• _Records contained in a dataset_
# # # # #
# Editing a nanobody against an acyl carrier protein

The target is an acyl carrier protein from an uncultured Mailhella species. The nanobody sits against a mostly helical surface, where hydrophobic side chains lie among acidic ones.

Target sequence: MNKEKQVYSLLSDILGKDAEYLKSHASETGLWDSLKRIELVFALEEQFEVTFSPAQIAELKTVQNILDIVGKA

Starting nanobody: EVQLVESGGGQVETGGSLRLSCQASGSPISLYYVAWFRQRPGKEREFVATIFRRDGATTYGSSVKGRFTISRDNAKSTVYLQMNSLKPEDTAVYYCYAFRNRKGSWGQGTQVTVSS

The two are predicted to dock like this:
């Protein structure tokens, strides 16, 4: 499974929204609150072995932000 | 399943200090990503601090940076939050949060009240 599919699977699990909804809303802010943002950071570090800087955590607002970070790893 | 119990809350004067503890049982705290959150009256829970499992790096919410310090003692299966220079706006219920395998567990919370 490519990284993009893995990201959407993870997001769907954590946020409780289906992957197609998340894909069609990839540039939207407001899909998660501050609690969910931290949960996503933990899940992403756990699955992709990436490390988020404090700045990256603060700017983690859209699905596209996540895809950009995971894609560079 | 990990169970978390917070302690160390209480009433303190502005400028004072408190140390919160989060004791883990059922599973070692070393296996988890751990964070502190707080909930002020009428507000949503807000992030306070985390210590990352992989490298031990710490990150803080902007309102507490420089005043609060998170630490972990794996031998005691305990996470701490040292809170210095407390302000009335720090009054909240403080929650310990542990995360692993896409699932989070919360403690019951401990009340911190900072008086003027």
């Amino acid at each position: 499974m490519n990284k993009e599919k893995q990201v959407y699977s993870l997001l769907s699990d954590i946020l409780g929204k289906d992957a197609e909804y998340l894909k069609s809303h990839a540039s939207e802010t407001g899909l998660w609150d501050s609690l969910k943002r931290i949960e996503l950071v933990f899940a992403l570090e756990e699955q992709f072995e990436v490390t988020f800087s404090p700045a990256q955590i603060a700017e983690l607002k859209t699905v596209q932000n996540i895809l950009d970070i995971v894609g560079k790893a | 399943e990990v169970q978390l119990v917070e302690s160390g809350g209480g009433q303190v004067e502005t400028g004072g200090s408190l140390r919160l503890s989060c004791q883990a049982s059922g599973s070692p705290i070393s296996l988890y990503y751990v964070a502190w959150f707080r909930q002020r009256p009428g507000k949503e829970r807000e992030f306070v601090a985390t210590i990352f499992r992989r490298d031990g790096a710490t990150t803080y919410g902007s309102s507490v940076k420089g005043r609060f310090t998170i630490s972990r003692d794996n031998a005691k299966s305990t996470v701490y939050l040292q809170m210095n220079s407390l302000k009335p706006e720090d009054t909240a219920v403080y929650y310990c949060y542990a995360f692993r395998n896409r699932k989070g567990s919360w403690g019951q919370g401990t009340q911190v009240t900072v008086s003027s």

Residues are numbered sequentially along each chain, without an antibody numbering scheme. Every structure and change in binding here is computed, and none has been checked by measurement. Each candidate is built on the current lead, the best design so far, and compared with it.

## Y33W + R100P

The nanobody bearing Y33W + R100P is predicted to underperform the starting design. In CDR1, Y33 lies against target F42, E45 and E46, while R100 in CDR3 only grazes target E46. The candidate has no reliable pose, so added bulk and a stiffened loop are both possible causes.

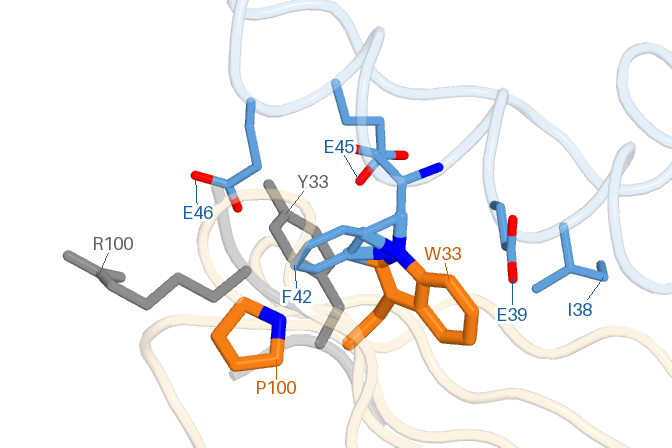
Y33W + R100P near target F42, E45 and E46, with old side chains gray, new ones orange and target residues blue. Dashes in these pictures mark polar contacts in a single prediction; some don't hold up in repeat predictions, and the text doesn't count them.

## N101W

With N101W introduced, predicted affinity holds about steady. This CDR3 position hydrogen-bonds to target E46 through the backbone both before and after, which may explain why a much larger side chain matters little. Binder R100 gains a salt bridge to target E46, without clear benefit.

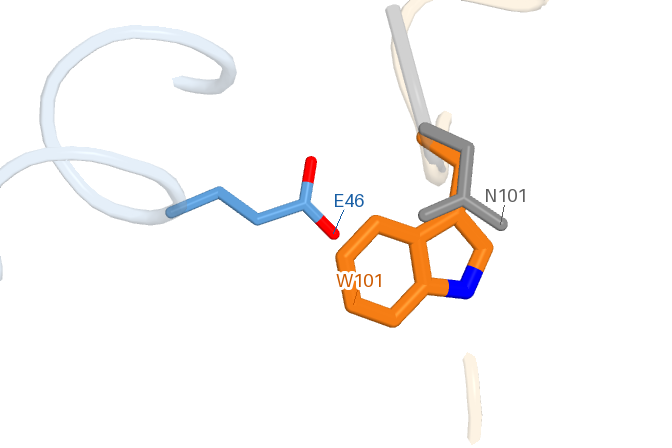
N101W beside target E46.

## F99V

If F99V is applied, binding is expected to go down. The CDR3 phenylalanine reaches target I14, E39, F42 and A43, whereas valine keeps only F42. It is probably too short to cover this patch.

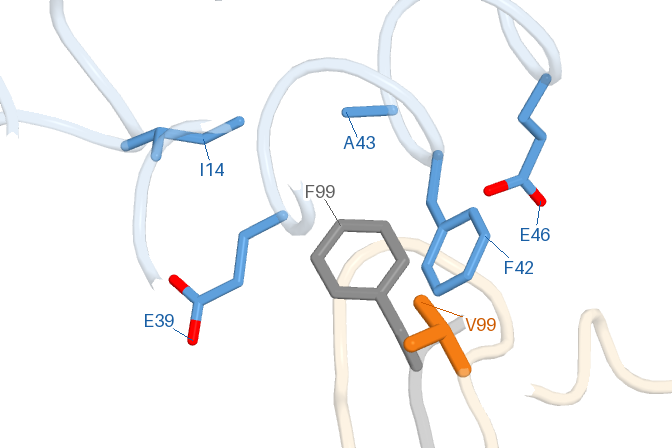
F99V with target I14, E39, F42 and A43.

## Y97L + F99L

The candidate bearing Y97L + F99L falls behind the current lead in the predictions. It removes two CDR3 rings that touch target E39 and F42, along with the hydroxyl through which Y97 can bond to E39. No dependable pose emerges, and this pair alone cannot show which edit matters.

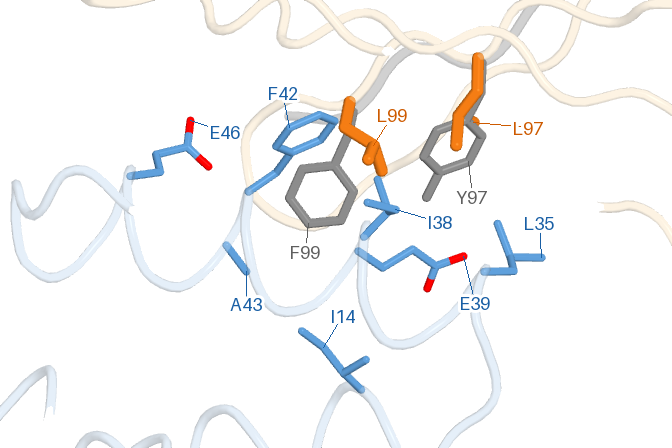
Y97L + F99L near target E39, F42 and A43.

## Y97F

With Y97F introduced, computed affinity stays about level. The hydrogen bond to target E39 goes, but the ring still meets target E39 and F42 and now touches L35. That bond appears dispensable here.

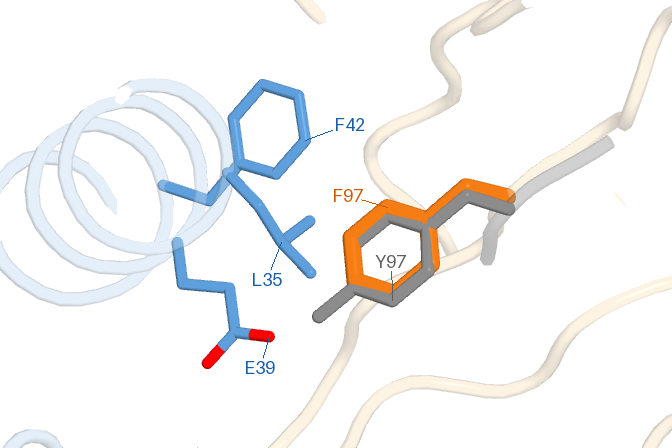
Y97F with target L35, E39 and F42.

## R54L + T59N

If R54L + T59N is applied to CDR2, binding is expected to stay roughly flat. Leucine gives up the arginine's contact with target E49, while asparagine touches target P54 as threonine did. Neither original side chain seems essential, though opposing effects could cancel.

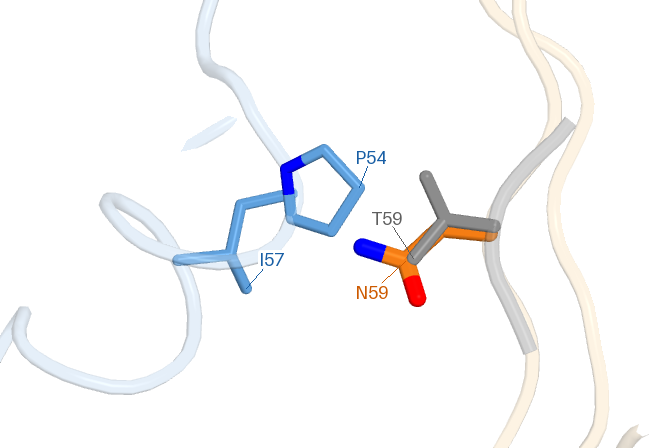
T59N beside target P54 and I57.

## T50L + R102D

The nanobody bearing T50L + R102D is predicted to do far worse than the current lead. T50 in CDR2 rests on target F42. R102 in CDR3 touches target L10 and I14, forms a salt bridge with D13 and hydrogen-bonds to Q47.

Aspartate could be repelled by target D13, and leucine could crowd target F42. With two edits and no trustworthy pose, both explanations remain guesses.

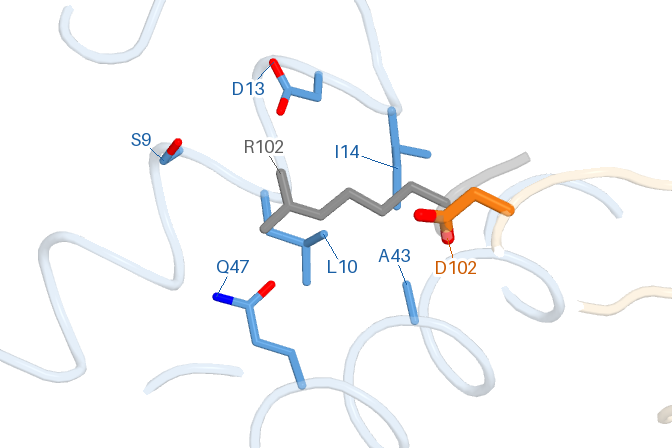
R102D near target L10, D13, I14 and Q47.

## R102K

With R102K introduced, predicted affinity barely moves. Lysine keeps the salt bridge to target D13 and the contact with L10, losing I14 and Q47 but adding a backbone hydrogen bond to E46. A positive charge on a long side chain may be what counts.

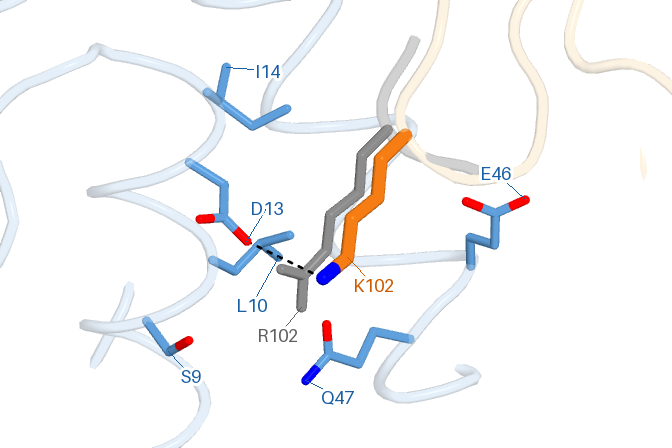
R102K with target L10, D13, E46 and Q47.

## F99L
# # # # #
• _TASK INSTRUCTIONS_
Each line that includes the string "predictions" should be copied from the data.

• _SOLUTION_
Y33W + R100P near target F42, E45 and E46, with old side chains gray, new ones orange and target residues blue. Dashes in these pictures mark polar contacts in a single prediction; some don't hold up in repeat predictions, and the text doesn't count them.
The candidate bearing Y97L + F99L falls behind the current lead in the predictions. It removes two CDR3 rings that touch target E39 and F42, along with the hydroxyl through which Y97 can bond to E39. No dependable pose emerges, and this pair alone cannot show which edit matters.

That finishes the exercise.